Related code points students should remember

A
Z is location-based. It comes from the seismic zone map and Table 3, not from the building type.
B
I is use-based. Hospitals, lifeline facilities, and important public-use buildings can require higher importance factors.
C
R is system-based. It depends on the lateral load resisting system and the level of ductile detailing.
D
Sa/g is period-and-soil-based. Soil Type I, II, and III use different spectral expressions.
E
Boundary towns take the higher zone. This avoids underestimating hazard when a location sits on a zone boundary.
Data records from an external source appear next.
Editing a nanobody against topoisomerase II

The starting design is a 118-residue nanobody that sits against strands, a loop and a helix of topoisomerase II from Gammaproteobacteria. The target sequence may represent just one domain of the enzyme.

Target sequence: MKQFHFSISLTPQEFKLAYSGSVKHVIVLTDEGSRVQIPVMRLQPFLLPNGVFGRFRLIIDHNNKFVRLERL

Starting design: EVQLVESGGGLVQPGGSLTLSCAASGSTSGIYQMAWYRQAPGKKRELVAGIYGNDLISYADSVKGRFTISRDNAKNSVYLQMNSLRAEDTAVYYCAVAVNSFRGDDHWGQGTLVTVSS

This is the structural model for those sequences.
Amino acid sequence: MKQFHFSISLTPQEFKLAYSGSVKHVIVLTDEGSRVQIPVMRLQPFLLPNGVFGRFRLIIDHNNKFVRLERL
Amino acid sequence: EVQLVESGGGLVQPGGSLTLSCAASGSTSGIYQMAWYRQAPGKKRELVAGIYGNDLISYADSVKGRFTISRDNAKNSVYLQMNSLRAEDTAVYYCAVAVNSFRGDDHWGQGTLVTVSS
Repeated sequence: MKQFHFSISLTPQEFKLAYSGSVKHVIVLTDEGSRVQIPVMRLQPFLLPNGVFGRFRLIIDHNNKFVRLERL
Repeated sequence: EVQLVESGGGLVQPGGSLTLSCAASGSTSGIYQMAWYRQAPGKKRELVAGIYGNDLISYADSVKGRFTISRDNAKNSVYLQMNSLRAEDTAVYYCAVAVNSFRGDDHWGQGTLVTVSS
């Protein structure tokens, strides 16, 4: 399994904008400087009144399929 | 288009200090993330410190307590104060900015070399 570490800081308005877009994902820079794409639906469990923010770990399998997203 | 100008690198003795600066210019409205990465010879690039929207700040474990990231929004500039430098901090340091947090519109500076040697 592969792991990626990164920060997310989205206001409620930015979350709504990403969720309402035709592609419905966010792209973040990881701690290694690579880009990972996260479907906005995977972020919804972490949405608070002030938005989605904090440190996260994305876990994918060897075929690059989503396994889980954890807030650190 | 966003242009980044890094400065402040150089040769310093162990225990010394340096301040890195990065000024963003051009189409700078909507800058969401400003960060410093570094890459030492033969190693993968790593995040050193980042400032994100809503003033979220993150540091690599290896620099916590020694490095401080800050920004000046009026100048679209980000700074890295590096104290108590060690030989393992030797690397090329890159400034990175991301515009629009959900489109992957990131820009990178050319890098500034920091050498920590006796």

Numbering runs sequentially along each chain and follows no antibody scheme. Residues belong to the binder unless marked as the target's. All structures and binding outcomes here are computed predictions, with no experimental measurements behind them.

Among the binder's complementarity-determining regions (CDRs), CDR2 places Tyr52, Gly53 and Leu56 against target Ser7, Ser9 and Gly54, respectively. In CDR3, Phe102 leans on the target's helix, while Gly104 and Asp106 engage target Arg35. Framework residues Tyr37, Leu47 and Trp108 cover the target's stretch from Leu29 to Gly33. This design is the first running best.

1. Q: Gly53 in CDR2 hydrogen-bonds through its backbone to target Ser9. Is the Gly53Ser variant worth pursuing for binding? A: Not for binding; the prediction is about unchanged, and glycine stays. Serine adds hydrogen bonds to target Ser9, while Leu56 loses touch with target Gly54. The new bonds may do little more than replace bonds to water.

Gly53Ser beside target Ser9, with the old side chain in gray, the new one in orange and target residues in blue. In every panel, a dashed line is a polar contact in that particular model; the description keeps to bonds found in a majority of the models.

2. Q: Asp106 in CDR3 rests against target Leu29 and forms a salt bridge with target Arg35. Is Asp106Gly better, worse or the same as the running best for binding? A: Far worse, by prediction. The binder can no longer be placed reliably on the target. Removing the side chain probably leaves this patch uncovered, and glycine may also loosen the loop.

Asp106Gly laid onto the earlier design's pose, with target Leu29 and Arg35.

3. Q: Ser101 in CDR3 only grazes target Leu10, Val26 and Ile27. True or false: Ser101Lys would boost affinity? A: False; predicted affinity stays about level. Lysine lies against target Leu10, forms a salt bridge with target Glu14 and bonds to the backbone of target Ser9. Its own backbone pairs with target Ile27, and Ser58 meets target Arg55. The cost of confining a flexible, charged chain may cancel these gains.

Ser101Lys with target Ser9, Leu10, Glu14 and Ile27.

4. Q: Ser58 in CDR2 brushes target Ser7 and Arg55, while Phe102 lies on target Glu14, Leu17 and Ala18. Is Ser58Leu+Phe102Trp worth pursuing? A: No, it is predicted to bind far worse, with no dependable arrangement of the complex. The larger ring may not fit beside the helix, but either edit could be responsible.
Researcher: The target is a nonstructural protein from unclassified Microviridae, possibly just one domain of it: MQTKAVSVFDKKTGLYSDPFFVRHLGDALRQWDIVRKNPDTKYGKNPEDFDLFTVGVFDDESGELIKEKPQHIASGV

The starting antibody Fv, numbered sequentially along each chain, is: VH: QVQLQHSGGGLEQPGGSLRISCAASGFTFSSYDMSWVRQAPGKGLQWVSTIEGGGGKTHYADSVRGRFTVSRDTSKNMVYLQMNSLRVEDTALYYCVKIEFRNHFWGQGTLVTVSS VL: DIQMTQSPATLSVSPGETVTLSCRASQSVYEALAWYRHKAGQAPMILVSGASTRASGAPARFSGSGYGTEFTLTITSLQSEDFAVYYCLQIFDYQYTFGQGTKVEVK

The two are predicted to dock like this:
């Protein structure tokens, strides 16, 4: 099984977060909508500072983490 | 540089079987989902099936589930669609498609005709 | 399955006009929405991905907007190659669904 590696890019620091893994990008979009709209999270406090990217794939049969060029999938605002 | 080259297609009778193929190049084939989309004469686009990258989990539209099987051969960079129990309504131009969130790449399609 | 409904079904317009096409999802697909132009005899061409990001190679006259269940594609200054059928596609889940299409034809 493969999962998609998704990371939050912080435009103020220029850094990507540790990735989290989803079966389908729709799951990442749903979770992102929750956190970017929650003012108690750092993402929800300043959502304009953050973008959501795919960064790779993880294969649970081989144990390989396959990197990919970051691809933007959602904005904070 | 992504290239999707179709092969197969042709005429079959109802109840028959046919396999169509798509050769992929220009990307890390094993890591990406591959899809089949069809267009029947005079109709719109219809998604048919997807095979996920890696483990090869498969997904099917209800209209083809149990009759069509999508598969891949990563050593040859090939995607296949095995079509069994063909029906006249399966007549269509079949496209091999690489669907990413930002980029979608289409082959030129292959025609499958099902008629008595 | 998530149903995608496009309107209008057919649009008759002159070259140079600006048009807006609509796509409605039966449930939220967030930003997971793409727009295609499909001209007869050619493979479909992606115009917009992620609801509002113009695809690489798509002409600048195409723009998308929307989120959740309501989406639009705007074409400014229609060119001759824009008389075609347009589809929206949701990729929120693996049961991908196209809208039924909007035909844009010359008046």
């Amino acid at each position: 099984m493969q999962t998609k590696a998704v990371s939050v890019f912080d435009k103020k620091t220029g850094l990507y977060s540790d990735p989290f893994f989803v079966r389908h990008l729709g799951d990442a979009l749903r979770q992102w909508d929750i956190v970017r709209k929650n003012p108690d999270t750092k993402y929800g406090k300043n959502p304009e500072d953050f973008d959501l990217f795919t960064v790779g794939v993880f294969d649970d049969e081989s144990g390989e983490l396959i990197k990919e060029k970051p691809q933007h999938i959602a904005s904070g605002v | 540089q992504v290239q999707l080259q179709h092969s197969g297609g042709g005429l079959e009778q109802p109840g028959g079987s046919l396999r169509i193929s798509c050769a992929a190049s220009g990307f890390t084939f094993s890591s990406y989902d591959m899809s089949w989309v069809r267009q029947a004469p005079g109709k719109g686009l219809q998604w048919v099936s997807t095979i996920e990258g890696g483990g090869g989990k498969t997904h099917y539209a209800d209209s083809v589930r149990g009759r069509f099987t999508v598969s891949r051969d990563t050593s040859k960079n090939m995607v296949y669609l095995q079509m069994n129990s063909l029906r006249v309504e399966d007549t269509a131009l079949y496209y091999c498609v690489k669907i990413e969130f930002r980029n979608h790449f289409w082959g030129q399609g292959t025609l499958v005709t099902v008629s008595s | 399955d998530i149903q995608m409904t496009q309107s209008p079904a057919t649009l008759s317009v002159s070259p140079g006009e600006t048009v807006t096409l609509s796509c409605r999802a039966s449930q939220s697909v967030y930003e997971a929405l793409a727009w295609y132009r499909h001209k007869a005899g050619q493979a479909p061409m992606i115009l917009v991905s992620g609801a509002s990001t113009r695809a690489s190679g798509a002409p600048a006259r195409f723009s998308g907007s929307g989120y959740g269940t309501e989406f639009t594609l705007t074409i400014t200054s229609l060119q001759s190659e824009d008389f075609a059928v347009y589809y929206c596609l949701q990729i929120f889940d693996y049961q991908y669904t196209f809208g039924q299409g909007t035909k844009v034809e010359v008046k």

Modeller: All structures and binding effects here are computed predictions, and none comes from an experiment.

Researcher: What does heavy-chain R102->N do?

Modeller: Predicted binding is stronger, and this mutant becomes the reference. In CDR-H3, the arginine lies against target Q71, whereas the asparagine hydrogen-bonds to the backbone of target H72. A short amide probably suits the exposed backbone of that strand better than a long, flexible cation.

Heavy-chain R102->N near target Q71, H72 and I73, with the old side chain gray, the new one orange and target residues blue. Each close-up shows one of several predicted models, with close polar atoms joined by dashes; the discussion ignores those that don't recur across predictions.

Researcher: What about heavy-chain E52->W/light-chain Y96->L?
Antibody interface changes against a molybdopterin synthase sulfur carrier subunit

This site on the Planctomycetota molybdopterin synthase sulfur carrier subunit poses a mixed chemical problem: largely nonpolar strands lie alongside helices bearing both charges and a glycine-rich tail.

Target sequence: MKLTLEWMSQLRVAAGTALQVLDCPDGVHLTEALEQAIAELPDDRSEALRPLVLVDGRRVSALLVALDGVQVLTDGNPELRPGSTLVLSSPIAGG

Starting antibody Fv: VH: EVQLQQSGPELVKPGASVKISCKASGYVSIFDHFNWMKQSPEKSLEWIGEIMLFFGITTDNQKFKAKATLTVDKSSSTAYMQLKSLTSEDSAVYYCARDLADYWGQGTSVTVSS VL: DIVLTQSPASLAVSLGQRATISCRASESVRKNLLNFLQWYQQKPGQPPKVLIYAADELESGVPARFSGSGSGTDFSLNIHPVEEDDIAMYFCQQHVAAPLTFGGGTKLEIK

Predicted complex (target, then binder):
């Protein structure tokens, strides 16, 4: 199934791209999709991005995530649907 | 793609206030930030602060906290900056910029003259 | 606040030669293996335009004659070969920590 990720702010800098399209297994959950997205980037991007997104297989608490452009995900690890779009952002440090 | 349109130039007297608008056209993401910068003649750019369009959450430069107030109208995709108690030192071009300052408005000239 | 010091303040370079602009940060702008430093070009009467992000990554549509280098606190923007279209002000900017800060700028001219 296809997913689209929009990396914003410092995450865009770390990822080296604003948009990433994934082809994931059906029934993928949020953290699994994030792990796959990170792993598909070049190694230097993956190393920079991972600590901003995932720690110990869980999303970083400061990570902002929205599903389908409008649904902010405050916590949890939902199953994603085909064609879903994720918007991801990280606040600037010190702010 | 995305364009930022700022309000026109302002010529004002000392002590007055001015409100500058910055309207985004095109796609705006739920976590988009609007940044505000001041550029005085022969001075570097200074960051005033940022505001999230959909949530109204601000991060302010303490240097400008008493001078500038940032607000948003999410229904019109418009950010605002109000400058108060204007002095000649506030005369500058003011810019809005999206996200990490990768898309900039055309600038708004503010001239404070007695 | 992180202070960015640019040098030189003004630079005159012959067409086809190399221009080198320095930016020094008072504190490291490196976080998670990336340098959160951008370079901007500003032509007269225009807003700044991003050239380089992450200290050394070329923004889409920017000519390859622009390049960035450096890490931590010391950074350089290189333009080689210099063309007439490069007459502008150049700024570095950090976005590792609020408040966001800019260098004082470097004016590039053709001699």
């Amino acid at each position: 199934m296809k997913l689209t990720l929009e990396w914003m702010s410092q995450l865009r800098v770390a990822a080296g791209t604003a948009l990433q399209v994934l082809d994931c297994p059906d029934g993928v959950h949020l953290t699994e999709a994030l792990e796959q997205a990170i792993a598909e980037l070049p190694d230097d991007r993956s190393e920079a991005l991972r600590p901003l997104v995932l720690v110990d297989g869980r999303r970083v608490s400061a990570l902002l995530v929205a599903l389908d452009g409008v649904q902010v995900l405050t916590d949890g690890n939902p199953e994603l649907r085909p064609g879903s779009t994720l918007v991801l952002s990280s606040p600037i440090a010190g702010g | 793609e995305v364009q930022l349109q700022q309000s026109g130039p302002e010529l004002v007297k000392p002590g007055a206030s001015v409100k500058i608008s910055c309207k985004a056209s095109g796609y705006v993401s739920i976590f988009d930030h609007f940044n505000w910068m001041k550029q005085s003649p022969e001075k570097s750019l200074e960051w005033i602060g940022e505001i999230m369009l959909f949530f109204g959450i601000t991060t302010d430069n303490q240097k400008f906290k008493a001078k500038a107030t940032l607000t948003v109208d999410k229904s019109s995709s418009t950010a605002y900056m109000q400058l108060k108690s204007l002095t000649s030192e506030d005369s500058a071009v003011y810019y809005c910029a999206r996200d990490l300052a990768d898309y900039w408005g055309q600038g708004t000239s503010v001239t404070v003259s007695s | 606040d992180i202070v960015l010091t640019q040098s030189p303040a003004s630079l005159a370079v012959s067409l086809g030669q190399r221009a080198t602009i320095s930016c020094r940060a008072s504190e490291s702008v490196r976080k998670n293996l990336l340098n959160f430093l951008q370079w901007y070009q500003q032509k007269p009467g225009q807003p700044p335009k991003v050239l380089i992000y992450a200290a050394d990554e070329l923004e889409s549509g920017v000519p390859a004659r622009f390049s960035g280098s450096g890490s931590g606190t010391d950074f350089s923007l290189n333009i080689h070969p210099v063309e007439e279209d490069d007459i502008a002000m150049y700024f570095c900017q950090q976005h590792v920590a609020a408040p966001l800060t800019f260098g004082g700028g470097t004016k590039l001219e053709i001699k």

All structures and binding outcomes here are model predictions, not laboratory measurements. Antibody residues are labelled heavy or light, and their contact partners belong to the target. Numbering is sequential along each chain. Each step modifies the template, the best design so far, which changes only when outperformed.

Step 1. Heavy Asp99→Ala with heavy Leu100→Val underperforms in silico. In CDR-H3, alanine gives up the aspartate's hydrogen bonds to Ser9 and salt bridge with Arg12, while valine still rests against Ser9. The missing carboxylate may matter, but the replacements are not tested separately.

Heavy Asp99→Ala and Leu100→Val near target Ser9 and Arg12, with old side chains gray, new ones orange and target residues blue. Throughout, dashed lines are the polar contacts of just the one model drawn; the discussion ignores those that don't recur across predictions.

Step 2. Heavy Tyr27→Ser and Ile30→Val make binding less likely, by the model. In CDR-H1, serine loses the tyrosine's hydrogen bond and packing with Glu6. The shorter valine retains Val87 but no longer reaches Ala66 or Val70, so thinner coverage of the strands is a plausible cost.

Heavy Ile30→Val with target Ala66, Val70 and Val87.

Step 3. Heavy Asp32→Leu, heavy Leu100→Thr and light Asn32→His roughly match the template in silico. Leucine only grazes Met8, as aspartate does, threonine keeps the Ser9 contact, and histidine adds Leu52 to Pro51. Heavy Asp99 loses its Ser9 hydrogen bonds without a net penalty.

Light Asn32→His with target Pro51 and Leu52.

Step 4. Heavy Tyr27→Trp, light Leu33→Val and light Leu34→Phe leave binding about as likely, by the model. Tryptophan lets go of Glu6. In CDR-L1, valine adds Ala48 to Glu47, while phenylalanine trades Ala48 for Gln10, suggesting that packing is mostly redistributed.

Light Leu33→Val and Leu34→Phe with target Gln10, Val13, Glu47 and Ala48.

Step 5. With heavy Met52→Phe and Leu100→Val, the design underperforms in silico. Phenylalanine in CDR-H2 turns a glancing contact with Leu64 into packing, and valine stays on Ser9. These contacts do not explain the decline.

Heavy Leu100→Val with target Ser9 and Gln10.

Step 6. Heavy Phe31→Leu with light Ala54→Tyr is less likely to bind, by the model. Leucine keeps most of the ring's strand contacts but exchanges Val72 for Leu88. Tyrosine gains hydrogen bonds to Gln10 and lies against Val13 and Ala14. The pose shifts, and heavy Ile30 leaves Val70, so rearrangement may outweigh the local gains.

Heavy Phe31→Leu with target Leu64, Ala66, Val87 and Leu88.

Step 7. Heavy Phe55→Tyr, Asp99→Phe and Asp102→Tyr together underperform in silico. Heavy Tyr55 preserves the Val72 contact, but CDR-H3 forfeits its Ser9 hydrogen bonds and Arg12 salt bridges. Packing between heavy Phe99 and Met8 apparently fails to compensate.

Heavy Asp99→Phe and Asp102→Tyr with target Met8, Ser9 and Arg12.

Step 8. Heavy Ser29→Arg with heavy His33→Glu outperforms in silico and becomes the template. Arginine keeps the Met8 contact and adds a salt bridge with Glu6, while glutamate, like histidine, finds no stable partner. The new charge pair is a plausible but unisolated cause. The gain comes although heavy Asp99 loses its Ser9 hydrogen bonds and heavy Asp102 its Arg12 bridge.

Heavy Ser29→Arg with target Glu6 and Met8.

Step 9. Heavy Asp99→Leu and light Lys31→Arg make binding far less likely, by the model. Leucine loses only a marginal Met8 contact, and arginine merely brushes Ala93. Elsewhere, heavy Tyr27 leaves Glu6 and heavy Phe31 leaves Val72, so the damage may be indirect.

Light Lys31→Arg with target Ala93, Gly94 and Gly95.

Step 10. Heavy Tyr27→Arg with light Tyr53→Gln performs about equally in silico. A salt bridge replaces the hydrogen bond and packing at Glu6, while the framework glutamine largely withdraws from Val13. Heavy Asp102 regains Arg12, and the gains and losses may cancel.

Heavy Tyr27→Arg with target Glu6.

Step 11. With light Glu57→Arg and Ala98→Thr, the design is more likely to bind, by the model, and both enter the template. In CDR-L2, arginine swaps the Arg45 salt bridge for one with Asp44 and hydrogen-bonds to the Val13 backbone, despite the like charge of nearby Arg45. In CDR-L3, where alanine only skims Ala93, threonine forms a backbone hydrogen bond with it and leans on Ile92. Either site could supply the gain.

Useful city examples from Annex E

Annex E lists many towns and their seismic zone factors. For example:

  • Ahmedabad — Zone III, Z = 0.16
  • Hyderabad — Zone II, Z = 0.10
  • Delhi — Zone IV, Z = 0.24
  • Guwahati — Zone V, Z = 0.36

These are handy reality anchors when students are trying to connect the map to actual places.

Conclusion

The seismic zone factor Z in IS 1893 is the code’s location-based hazard number. By itself, it does not finish the design. Instead, it enters the design horizontal acceleration coefficient through:

Ah = (Z / 2) × (I / R) × (Sa / g)

So the clean mental model is this:

Zone tells you where the building is. Importance tells you how critical it is. R tells you how the system behaves. Sa/g tells you how the structure and soil respond dynamically.

Put together, those terms convert earthquake hazard into design force. That is the whole elegant little machine humming behind the innocent-looking symbol Z.